When it comes to tooth replacement, there are numerous alternatives to dentures that fit poorly. You could get dental implants, even a full mouth reconstruction, — the most ideal alternative to natural teeth. This can get expensive, but the convenience and resemblance to your original teeth is well worth it.

If you are considering dental implants, you might want to think about zirconia dental implants — a holistic option for tooth replacement. Zirconia dental implants contain fewer metals and are more natural for your mouth. They are the latest advancement in dental implant surgery and are perfect if you are allergic to metal or are looking for a more natural option.

If you need to replace multiple teeth near each other, we might consider a dental implant bridge. This is a bridge replacing multiple teeth that is attached to your jaw by two dental implants on either side.

You can also opt for permanent dentures attached with dental implants. This is a great option if you need to replace multiple teeth that are next to each other. This option does require surgery to attach the dental implants. These are a row of prosthetic teeth held in place to your jaw by dental implants. Permanent dentures are just like your regular teeth — and there’s no need to fear your dentures falling out. Permanent dentures aren’t like full mouth reconstruction — only part of the dentures are implants; the remainder is a bridge similar to your existing dentures. And because permanent dentures are affixed to your jawbone, there is less chance they will fit poorly.
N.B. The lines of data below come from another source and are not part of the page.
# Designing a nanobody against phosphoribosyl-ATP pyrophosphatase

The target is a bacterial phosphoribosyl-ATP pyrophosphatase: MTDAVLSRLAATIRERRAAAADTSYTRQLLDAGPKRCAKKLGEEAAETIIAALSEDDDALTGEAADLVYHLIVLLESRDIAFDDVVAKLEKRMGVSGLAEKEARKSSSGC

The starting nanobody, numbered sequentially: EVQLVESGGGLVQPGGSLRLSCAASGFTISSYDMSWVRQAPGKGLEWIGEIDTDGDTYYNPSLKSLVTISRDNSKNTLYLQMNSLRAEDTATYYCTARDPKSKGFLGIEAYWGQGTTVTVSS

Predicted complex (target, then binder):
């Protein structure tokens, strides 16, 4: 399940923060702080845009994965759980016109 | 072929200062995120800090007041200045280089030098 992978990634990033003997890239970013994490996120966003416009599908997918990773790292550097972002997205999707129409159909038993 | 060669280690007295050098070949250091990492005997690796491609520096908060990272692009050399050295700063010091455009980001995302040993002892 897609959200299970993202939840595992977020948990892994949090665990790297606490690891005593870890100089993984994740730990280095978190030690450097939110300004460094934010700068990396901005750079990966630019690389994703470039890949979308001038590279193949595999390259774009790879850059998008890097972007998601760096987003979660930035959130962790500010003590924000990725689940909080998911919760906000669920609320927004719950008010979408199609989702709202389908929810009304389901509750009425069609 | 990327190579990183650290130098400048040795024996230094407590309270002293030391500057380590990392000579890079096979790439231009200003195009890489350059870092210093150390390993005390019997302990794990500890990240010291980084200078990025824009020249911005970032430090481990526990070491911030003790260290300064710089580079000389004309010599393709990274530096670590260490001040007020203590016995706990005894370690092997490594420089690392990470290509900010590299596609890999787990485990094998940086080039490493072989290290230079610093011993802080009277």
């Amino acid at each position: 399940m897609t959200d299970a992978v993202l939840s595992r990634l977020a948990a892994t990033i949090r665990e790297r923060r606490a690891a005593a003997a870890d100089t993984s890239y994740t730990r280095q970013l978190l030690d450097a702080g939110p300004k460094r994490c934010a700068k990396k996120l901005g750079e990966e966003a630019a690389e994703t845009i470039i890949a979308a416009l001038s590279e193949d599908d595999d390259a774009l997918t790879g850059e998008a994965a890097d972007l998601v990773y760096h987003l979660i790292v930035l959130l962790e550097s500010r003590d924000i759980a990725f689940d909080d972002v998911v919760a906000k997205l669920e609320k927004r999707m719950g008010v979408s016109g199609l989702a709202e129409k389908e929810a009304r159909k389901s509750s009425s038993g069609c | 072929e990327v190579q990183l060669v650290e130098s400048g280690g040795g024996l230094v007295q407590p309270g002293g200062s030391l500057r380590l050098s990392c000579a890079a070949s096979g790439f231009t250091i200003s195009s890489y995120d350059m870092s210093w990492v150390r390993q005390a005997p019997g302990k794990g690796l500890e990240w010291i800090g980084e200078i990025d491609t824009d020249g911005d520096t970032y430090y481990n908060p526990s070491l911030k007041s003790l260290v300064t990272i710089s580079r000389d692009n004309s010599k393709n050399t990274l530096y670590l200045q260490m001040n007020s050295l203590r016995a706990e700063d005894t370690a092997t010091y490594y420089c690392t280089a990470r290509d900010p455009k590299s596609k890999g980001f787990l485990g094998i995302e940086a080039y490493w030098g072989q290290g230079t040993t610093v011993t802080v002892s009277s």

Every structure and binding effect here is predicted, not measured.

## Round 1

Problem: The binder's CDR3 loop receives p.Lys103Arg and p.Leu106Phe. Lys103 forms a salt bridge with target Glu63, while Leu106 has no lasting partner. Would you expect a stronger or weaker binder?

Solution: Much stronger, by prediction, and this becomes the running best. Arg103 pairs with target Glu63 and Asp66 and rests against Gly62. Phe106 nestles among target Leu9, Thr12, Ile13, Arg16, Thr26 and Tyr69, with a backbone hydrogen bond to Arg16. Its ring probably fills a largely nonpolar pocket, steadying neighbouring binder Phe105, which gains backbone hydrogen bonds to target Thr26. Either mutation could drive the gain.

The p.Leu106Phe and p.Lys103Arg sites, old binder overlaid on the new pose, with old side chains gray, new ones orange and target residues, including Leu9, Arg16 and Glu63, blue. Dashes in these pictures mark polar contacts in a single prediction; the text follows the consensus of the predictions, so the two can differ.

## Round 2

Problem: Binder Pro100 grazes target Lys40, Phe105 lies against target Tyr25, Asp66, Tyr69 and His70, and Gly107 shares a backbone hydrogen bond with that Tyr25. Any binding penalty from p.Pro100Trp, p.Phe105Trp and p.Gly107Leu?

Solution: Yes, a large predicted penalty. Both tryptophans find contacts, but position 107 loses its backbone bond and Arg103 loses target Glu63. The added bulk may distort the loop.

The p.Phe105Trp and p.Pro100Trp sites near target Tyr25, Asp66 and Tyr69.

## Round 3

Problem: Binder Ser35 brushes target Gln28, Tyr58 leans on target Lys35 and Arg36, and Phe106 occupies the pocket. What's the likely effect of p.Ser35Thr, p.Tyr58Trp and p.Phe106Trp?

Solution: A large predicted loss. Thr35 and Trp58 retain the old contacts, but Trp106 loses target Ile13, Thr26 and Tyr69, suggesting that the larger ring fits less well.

As we mentioned earlier, if you’ve already had dentures, there’s a good chance your jaw may not be healthy enough to take dental implants properly. Sometimes, your oral surgeon can correct this with dental bone grafting and soft tissue grafting, which is great! But if not, they can still make a comprehensive care plan for your dentures that will keep your jaw as healthy as possible. It’s difficult to know what the possibilities are with all the options available now in the field of oral surgery and holistic tooth replacement. At the end of the day, the answer to every question is: go talk to your oral surgeon – they’ll know exactly what to do.